The diagnosis in this case is angioneurotic edema of the face and orbital adnexae. Angioneurotic edema, sometimes referred to as angioedema, is swelling that occurs deep within the mucocutaneous tissues that surround the eyes, lips, hands, feet and throat.1,2 Often, this condition manifests as an acute allergic reaction to medications and foods.1-3
There are three forms of this rare disorder.1-3
• The most frequently identified cause in general practice is allergic/pseudoallergic and idiopathic reactions.2 The condition may occur secondary to serum sickness, immune system disorders and eosinophilia.1
• A hereditary form of angioedema seems to be related to unchecked tissue bradykinin formation, with biochemically low plasma C4 and low quantitative or functional C1 inhibitor levels.1,3 Congenital C1 inhibitor deficiency also is associated with B-cell lymphoproliferative disease.1
Acquired variants mediated by a histaminic element often are triggered by use of certain drugs, including angiotensin-converting enzyme inhibitors.1-3 Ancillary environmental elements, such as dust exposure, pressure on the skin and exercise, also can catalyze angioneurotic edema.

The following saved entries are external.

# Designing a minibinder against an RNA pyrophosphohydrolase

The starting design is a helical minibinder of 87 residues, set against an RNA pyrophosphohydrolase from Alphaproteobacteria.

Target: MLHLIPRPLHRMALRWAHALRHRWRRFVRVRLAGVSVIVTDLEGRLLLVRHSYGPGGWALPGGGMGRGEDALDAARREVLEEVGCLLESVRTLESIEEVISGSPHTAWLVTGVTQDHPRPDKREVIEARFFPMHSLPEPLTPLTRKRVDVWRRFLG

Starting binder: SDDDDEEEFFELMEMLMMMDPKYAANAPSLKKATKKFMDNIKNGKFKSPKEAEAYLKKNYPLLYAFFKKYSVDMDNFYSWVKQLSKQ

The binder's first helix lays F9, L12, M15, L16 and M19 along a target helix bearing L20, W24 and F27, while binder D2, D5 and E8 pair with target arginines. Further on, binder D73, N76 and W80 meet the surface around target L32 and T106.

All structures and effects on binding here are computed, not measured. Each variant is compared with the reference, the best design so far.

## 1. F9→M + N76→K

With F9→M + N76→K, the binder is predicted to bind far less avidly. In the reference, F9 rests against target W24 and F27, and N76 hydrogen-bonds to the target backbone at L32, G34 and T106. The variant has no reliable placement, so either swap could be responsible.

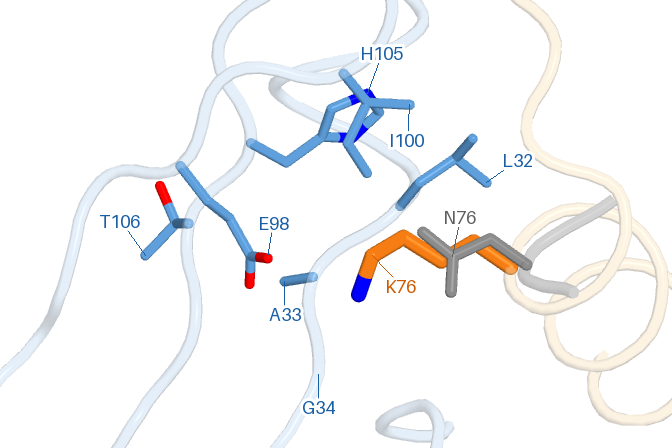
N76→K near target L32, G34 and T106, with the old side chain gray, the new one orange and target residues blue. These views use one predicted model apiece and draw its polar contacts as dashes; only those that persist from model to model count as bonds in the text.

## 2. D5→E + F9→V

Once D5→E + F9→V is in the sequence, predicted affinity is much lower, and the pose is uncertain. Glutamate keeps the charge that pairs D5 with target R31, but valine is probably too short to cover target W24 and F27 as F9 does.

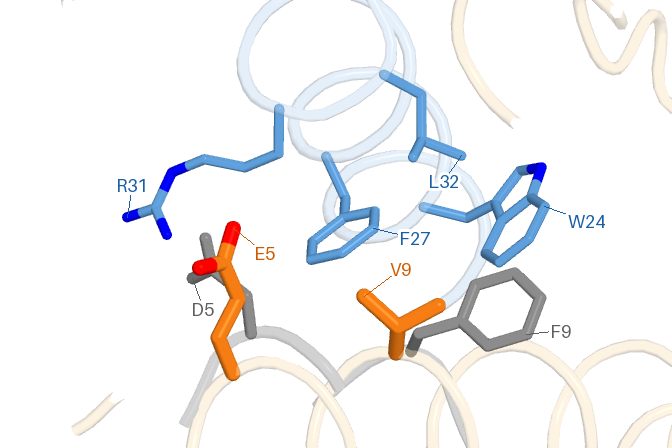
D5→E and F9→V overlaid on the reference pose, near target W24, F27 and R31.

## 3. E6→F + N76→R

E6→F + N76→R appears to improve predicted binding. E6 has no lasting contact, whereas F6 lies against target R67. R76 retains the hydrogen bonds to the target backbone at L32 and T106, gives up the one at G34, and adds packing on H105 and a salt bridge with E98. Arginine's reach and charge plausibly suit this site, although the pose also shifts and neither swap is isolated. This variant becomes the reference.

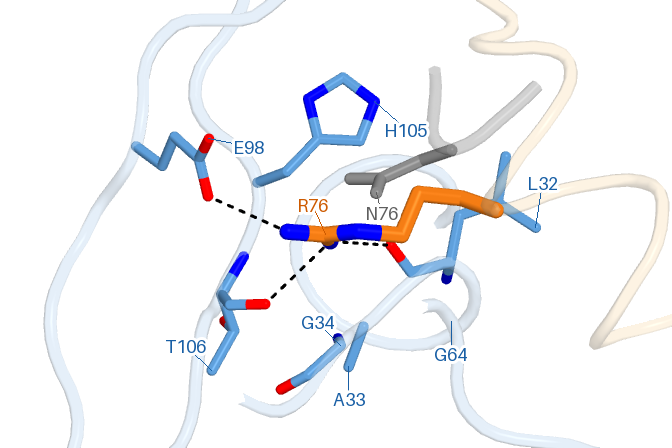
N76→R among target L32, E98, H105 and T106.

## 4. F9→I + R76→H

However, in some instances, the trigger is ambiguous or undetermined.2
• Recently, a third type of angioedema was defined. It occurs exclusively in women, and has no association with detectable abnormalities of the complement system.3 This form of the response seems to be caused by C1 esterase inhibitor deficiency. However, the response also can be acquired following complications from lymphoma and autoimmune connective tissue disease.3
The majority of angioedema patients have accompanying urticaria. Pathophysiologically, the allergic angioedemas can be categorized as histaminergic (histamine) and non-histaminergic (kinin formation).2 Angiotensin-converting enzyme inhibitor-induced angioedema (non-histaminic) is caused by the inhibition of enzymatic degradation of tissue bradykinin.3 In any case, an autoimmune process leads to dermal mast cell degranulation––which yields symptoms that may or may not include urticaria (hives).3
Angioedema of any kind is a potentially life-threatening condition that requires prompt systematic management. Because angioedema may be either histaminergic or non-histaminergic, the treatment varies accordingly.2 Generally, management is governed by removal of the offending trigger and suppression of the responding systems via immunomodulation.1-4
Most patients are treated with a combination of oral, topical and intravenous corticosteroids (87%); H1-antagonists (89%); and H2-antagonists (74%).4 Occasionally, patients require epinephrine (1%).4 Inhaled H2-agonists also can be used. Additional symptom relief is achieved with narcotics, hydration and fresh frozen plasma (FFP).4 Androgens and FFP frequently are used despite multiple, significant side effects. Newer therapies include C1-inhibitors and human plasma, as well as recombinant and contact system modulators (e.g., ecallantide and icatibant).4
Following treatment, most patients experience symptom remission.1-4
1. Matsumura Y, Miyachi Y. Angioedema. Nihon Rinsho. 2005;63(1):117-20.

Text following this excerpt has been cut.